落ちている小石をカーソルで選択。『移動』→《ターゲット指定》で自分。自分に向かって飛んでくる小石をキャッチ。
次に『移動』→《ターゲット指定》で今度はターゲットをグレイオスに指定。思いっきり振りかぶって投げる!
投げる力が加わる分スピードがある。しかし……
「フレイムショット」
グレイオスが放った炎の円盤と、投げた小石がぶつかる。
小石はドロドロに溶けて、地面に散る。
すぐにそれが魔法の威力の差だと気づく。
魔法戦で、魔法と魔法をぶつけた際、威力の弱い魔法は打ち消される。学校の授業で言われていたことだった。

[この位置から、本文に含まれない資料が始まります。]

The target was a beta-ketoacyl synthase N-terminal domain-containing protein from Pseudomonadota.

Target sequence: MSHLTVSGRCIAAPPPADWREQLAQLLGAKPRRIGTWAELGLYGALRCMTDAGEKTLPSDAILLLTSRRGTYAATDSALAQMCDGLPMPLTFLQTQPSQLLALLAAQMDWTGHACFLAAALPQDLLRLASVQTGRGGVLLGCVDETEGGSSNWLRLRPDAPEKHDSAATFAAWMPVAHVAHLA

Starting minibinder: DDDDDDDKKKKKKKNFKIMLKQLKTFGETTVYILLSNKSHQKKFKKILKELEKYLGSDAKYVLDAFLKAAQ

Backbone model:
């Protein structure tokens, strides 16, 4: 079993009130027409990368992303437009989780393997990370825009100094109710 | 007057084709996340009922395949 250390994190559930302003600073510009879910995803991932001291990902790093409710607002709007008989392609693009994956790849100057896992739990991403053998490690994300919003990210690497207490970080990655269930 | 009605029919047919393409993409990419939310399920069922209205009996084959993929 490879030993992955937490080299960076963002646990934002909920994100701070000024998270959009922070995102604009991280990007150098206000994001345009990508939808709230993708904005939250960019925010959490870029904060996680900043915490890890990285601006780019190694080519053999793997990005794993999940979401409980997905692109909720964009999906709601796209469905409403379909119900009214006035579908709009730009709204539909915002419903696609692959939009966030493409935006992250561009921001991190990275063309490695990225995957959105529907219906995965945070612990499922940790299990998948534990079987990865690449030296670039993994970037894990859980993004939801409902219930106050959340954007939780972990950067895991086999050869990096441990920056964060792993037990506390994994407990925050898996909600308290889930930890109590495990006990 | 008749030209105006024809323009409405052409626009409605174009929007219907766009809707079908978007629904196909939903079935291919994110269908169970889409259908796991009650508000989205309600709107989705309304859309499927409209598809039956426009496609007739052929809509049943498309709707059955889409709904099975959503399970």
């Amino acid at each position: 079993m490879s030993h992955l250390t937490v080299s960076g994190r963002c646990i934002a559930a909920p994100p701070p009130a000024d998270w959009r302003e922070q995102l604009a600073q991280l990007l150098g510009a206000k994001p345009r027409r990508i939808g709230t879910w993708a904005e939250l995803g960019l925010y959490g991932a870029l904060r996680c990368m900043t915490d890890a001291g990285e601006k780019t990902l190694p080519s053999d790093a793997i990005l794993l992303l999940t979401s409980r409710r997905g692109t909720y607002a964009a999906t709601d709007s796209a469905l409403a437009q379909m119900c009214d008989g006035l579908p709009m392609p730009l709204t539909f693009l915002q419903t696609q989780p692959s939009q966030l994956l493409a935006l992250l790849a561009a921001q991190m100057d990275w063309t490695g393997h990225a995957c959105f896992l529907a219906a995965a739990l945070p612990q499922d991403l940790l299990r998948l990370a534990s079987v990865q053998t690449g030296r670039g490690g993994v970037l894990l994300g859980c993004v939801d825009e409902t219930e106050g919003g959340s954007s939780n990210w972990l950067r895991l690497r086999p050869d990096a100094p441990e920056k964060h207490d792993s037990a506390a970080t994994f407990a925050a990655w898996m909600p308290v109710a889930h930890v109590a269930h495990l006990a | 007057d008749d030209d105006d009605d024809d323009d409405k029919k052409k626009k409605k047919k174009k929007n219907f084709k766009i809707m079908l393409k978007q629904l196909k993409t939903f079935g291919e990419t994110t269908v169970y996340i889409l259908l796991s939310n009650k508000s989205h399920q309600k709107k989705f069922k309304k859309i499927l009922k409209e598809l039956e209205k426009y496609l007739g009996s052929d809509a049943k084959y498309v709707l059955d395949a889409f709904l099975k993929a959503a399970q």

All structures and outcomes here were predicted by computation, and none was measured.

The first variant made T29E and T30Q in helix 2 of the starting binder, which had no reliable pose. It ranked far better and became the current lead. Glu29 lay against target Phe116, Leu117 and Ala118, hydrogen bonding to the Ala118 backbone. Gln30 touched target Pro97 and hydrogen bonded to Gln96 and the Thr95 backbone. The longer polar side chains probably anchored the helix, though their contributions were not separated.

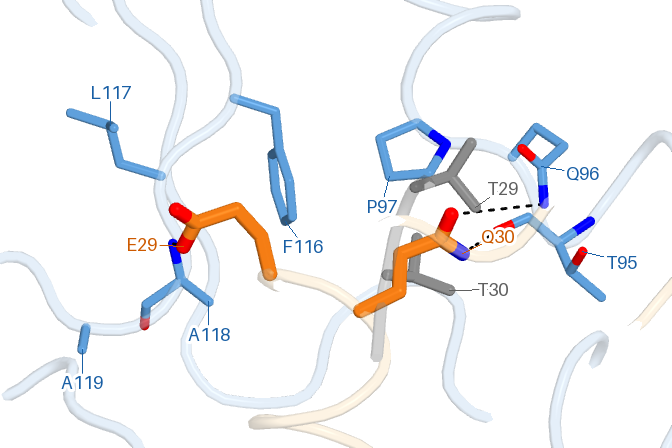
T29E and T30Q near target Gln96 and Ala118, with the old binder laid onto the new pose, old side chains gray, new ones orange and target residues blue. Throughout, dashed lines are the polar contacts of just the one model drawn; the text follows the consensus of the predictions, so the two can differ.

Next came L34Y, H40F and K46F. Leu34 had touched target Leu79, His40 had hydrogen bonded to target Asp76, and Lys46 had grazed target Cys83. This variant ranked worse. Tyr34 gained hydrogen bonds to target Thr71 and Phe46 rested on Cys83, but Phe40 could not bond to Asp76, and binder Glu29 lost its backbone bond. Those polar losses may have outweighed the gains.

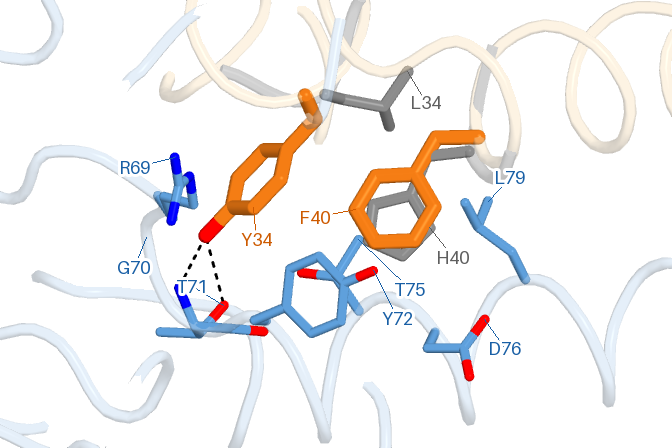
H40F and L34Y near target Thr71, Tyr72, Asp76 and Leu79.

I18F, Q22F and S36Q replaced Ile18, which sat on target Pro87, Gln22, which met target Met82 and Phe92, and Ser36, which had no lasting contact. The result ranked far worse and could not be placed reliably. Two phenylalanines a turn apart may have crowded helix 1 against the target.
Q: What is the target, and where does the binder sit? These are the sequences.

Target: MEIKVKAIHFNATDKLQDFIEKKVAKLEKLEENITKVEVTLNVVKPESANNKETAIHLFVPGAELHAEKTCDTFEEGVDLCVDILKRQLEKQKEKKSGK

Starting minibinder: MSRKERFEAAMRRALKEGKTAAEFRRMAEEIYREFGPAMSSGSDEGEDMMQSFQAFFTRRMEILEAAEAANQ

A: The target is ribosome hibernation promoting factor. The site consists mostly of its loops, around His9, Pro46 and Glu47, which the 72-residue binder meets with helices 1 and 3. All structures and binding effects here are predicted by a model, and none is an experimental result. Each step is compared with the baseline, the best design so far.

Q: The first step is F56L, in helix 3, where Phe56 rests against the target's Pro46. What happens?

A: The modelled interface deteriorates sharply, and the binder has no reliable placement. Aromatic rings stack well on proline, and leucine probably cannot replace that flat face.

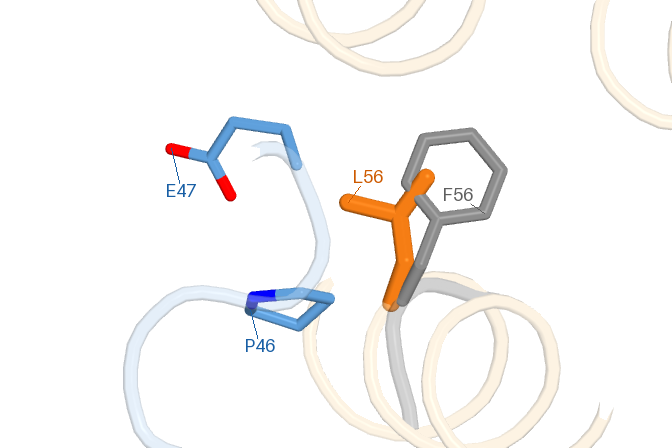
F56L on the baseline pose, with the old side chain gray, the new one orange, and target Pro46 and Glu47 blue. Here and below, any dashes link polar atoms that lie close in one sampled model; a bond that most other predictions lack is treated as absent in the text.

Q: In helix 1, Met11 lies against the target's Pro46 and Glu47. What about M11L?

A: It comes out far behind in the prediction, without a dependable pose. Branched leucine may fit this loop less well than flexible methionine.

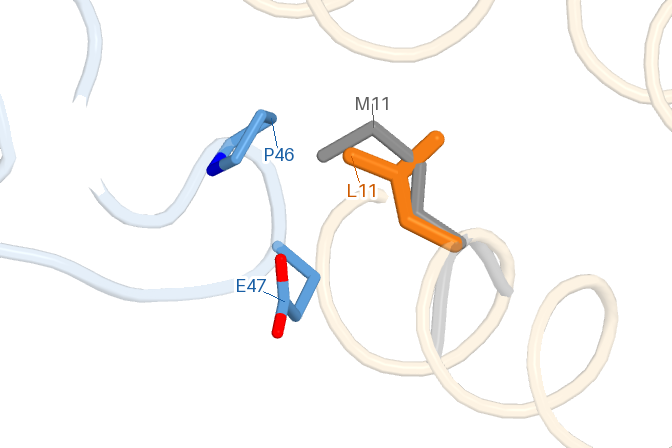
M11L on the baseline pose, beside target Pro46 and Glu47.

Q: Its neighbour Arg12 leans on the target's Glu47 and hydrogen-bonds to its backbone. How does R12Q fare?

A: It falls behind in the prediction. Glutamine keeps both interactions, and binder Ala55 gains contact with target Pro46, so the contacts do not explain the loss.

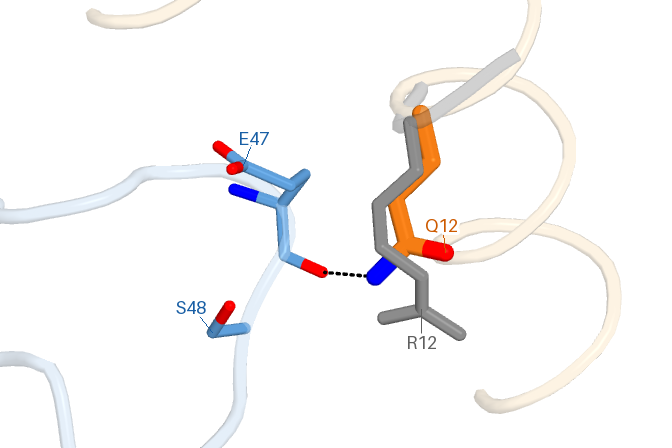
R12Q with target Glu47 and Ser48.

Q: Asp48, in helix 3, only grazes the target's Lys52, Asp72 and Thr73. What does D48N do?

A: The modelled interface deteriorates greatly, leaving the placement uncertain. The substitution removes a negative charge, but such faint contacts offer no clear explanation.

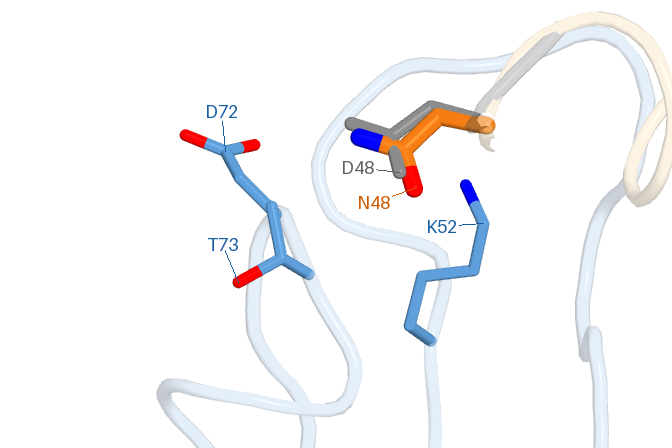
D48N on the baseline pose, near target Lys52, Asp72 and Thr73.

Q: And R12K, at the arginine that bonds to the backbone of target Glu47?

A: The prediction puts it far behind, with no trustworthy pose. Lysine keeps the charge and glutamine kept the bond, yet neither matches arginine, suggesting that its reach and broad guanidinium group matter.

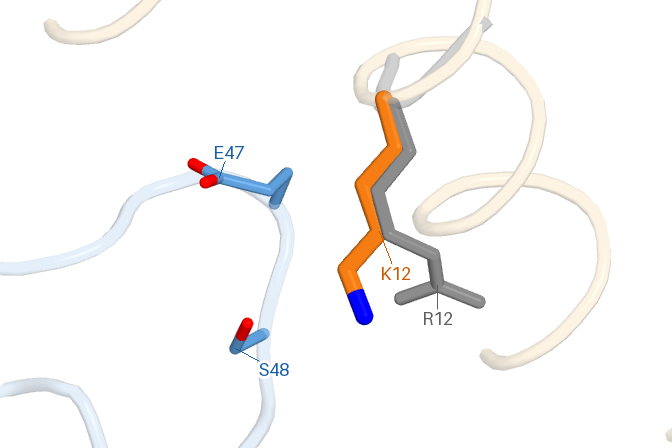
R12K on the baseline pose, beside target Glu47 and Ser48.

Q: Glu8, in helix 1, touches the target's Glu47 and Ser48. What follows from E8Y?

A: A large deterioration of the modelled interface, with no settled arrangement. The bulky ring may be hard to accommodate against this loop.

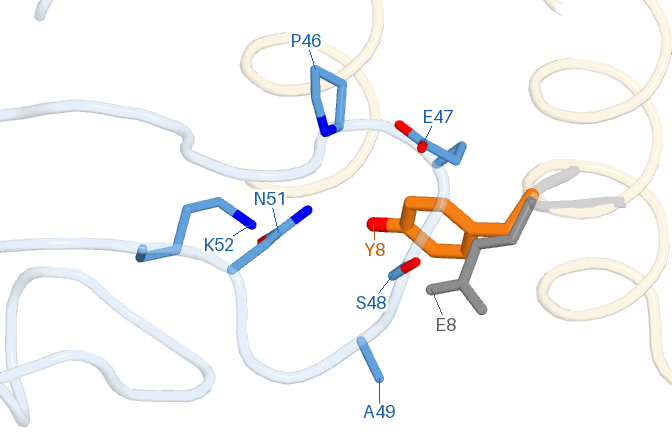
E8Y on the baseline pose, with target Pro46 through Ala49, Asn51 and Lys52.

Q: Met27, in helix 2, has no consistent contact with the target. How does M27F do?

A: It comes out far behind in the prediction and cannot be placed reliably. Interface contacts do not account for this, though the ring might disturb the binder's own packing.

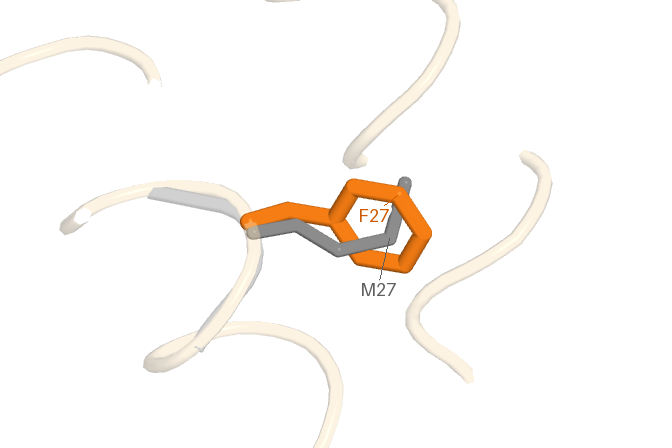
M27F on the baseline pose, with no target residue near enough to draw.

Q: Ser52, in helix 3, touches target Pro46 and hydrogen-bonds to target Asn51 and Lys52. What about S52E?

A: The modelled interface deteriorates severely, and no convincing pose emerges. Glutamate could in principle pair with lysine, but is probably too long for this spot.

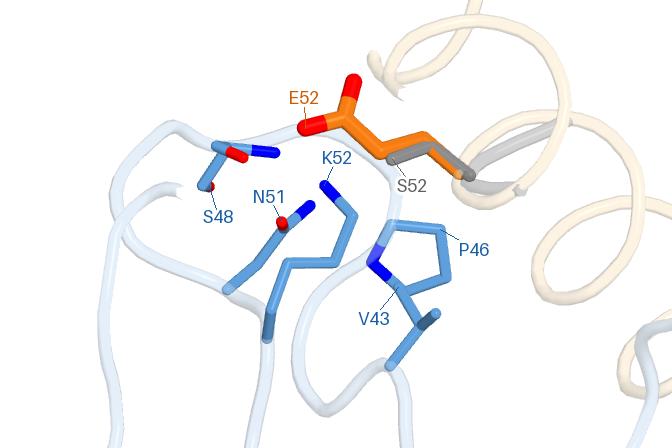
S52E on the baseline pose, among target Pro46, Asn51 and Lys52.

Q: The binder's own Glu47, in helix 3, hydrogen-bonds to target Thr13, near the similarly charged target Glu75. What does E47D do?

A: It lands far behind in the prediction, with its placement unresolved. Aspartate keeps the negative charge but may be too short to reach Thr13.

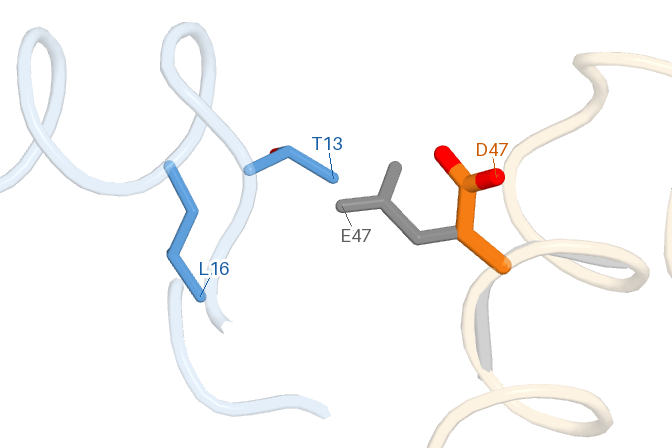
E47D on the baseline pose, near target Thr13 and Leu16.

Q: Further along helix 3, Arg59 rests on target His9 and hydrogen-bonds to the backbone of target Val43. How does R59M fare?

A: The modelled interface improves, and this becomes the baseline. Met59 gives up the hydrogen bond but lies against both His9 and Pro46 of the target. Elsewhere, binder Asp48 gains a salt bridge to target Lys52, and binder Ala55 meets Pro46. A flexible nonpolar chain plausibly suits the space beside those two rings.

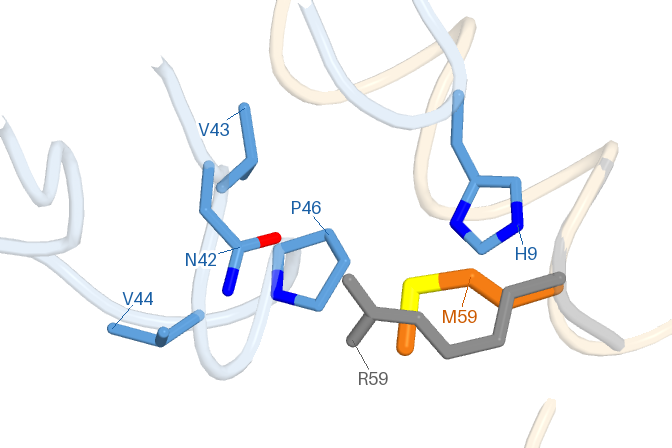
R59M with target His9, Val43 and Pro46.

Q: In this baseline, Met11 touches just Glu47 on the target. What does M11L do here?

「だから言っただろぉ? そんなザコ魔法はきかねぇって。他にねぇのか? そんなもんか? あん!?」
ふーむ。石投げ戦法は効かない。
また、どのみちグレイオスに小石がぶつかっていても勝負を決めるほどの大きなダメージになるわけではない。
さて、どうしたものか。
「まっ、所詮お前はそんなもんだろうなぁ、ルナットォ。じゃあ、冥土の土産に見せてやるよ。この、俺様の編み出した風魔法の技術を取り込んだ、新たな炎魔法を」
"メイドの土産" と来ましたか。それはさぞかし「燃え燃え」しそうだ。
グレイオスの手に炎の渦がまとわりつく。
「灼熱の炎と荒れ狂う風よ、我が導きに応じて螺旋のくらいやがれ……インフェルノ・プロミネンス!!!」
すごい威力の魔法が来そうだ。
俺は自分にカーソルを合わせた。
『移動』→《自由移動》
そして、再度現れる物騒な雰囲気の警告。
「 本当に自分に対して魔法を使用しますか? 」
俺は「はい」を選択した。
凄まじい威力の炎の渦が螺旋状に回転しながら蛇のようにこちらに向かってくる。俺は真横に飛び退く。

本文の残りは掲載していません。